I diritti degli esclusi nel mondo globale
LE IDEE

di ROMANO PRODI

A partire dalla conferenza dell'Organizzazione Mondiale del Commercio nel dicembre del '99 a Seattle (ma le prime avvisaglie si ebbero già due anni prima, a Ginevra, alle celebrazioni per il cinquantesimo anniversario della medesima organizzazione), gli incontri delle maggiori istituzioni internazionali come la stessa Omc, il Fondo Monetario Internazionale, la Banca Mondiale, il Consiglio Europeo, il G8 sono stati accompagnati da dimostrazioni di protesta sempre più aspre. Di fronte a queste proteste, dovremmo tutti reagire con onestà ed equilibrio. Per contrastare senza alcuna esitazione coloro che, in modo aperto e organizzato, sfruttano questi appuntamenti come occasioni di violenza. E per avviare una discussione vera con coloro che sono disposti al dialogo. Quando parlo di una discussione vera, voglio dire, ad esempio, che non dobbiamo tacere che il fatto che i nostri incontri, gli incontri di noi capi di stato, di governo e delle grandi organizzazioni internazionali hanno, nel corso degli anni, assunto un carattere sempre meno accettabile.

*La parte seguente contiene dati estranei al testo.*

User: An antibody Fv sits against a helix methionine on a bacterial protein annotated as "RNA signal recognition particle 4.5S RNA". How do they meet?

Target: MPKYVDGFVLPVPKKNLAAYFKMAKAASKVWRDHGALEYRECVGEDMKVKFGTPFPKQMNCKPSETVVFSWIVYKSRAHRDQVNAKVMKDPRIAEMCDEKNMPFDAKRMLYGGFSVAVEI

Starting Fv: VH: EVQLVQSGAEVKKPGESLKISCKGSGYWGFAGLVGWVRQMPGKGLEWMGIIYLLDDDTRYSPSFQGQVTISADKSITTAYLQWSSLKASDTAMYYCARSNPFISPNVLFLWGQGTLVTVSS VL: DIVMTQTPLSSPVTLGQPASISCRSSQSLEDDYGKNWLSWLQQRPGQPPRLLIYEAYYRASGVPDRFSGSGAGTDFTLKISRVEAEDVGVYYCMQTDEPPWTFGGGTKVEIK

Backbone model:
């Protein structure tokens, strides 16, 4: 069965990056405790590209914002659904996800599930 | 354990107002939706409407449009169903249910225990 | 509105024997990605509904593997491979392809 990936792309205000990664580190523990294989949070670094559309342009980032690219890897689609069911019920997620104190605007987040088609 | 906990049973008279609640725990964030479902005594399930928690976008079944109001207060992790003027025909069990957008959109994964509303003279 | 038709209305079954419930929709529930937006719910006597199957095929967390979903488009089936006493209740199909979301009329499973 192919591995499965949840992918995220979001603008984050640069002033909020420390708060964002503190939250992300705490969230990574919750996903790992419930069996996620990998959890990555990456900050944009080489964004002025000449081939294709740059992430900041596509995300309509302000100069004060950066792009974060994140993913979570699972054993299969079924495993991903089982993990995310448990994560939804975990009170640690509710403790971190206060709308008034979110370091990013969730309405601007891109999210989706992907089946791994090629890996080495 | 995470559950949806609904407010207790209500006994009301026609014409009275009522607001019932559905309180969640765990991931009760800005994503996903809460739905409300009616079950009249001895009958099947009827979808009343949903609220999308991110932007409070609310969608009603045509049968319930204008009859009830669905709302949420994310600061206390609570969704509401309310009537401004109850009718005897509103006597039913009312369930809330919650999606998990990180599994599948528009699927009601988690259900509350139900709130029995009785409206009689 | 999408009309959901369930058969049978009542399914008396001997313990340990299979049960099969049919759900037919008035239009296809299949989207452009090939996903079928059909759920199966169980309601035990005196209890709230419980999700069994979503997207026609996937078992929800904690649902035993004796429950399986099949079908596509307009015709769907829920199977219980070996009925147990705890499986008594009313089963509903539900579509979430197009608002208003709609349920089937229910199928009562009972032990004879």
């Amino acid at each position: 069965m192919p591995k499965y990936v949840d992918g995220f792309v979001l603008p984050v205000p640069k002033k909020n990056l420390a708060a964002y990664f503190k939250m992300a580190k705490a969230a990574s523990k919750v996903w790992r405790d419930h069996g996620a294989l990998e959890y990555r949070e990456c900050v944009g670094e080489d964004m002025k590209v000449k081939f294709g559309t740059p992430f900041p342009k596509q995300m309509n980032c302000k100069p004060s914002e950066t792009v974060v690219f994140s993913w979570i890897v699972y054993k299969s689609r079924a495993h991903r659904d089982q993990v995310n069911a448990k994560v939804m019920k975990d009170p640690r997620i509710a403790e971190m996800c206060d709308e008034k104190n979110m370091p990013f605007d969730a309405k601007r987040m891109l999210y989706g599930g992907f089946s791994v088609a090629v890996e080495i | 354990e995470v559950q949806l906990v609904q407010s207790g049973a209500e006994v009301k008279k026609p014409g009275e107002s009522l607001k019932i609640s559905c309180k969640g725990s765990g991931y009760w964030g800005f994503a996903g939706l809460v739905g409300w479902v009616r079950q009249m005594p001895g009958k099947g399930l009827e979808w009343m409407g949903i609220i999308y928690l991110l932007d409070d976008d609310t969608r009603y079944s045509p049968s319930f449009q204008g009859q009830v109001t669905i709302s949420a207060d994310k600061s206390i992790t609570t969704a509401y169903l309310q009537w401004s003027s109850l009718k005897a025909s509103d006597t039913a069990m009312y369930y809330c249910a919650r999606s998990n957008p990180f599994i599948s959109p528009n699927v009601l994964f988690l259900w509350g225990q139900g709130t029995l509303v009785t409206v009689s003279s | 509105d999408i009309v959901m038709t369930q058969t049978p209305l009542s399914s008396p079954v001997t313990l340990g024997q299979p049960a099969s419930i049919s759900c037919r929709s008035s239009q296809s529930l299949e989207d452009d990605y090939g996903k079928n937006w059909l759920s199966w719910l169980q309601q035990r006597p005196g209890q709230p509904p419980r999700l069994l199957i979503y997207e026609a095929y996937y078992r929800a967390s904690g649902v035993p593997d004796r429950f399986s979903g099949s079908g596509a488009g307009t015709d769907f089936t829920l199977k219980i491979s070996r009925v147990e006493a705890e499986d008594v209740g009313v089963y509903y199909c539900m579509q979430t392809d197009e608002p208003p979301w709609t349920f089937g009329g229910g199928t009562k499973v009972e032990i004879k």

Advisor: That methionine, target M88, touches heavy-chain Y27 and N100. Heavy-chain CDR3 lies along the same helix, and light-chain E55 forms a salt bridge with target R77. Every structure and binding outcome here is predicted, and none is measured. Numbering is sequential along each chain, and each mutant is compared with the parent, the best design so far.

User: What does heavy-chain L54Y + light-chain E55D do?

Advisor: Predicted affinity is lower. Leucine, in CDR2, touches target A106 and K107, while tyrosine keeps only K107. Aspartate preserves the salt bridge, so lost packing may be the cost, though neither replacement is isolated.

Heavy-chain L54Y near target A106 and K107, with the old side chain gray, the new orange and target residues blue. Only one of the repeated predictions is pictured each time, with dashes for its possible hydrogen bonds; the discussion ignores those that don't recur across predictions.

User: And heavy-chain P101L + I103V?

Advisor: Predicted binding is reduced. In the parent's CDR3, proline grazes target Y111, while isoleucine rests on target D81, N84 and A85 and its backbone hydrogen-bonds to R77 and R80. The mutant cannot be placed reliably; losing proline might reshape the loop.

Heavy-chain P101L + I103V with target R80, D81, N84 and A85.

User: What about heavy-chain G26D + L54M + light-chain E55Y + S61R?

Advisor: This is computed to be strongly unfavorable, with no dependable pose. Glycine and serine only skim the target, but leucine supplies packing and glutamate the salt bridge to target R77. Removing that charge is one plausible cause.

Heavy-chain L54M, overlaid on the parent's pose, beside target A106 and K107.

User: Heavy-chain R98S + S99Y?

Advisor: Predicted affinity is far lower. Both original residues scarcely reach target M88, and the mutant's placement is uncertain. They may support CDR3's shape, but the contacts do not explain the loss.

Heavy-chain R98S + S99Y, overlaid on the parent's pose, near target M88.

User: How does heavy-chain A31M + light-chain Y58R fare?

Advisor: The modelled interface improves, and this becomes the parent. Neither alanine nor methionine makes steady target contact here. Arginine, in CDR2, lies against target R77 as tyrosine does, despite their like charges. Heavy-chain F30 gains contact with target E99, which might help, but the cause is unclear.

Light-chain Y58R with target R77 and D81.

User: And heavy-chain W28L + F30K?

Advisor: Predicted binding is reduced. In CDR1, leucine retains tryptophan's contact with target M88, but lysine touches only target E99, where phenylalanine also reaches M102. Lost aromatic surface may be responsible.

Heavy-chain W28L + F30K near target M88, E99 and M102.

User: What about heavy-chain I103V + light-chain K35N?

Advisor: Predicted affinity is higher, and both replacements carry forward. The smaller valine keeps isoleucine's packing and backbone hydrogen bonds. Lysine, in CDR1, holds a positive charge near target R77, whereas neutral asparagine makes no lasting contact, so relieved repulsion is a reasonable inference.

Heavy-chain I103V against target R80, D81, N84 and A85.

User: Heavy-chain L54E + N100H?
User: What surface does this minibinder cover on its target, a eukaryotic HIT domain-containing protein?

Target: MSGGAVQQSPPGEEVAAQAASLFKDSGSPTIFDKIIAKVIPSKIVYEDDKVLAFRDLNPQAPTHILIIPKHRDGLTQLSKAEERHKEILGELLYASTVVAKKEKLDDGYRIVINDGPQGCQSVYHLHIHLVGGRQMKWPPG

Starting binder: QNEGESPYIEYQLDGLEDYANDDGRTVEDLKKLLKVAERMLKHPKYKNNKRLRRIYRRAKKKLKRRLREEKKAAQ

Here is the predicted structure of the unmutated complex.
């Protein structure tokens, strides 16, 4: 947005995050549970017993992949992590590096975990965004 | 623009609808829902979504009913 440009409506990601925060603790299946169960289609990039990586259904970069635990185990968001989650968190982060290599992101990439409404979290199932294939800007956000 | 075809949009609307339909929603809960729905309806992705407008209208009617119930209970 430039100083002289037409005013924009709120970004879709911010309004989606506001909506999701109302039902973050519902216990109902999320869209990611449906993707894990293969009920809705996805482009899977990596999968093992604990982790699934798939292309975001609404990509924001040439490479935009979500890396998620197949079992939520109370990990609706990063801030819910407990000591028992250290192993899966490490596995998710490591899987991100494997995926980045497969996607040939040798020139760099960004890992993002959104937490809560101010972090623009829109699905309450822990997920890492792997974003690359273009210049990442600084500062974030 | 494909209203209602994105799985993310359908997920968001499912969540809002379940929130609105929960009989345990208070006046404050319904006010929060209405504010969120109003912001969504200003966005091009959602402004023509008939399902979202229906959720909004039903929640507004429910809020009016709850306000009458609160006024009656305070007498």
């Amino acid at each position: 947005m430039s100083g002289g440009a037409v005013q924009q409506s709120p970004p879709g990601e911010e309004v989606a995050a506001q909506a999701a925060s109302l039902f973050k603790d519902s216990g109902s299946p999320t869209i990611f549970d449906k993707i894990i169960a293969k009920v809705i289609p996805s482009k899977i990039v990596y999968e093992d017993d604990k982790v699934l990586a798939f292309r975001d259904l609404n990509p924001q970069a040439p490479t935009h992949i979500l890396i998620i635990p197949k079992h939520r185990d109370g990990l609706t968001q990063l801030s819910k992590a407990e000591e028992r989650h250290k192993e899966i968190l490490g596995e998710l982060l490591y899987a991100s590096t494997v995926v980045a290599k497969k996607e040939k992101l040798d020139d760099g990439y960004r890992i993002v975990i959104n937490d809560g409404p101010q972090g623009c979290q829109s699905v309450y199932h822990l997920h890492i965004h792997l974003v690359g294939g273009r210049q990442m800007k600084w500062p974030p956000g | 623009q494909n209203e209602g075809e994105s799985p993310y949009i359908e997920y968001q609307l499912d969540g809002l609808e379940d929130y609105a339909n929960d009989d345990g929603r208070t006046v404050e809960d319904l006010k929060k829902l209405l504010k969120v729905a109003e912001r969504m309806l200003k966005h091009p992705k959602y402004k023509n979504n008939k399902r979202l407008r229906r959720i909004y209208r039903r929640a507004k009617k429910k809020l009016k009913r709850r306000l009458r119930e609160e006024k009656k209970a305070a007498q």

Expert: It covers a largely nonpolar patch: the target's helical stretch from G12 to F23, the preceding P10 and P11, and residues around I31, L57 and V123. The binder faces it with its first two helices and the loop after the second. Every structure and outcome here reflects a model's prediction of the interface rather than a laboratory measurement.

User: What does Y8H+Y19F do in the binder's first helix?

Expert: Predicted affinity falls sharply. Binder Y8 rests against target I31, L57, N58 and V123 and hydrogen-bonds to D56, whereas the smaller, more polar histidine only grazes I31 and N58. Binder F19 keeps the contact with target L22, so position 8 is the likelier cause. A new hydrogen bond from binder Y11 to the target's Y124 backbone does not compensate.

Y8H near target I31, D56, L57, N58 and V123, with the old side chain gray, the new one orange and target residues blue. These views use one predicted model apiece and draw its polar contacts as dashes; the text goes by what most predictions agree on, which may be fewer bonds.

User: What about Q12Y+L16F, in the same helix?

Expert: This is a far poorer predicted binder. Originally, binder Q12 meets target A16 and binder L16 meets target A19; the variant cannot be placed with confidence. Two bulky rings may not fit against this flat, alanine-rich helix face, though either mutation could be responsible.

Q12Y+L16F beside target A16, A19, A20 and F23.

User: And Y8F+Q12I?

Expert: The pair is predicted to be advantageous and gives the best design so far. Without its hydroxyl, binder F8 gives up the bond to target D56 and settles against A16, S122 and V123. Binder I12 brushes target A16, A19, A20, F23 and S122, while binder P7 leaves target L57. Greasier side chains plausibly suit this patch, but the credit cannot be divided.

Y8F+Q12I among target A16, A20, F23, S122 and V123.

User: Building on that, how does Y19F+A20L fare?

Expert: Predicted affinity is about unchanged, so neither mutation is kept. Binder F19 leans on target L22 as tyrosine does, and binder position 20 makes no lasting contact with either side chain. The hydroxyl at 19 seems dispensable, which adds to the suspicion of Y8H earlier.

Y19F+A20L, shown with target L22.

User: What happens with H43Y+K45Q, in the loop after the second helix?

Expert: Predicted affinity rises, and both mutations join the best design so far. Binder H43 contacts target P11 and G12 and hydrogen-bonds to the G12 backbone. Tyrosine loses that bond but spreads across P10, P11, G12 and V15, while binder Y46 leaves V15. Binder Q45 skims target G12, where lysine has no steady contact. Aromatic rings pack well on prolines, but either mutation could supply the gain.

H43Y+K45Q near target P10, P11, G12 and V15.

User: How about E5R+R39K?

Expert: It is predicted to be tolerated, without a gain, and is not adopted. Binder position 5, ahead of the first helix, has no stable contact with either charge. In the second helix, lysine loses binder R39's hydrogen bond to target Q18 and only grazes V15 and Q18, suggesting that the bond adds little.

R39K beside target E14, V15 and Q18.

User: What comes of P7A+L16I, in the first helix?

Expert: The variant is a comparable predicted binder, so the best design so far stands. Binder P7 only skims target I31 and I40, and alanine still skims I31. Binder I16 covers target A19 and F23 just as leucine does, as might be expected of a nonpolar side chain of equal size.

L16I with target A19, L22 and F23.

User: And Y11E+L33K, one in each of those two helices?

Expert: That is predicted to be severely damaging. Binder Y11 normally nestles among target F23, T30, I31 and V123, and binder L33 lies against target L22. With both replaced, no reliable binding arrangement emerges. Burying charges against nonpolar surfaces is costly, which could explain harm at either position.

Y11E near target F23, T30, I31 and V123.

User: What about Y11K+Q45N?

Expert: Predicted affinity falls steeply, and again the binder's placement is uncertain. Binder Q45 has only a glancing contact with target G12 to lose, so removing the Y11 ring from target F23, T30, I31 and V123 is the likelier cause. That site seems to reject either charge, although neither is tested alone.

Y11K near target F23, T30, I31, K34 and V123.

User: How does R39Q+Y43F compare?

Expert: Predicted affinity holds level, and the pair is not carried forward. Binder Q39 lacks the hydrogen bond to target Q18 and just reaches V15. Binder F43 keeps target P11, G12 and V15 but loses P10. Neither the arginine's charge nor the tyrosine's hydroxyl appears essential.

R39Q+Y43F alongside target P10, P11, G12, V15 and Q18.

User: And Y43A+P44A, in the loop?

Quelle che erano nate come occasioni preziose per approfondire contatti e conoscenze personali, per scambiarsi in modo diretto informazioni ed esperienze indispensabili per il coordinamento su scala globale delle economie e delle politiche, per un governo più intelligente del nostro presente e del nostro futuro, si sono progressivamente trasformate in avvenimenti e spettacoli di dimensioni quasi ingovernabili.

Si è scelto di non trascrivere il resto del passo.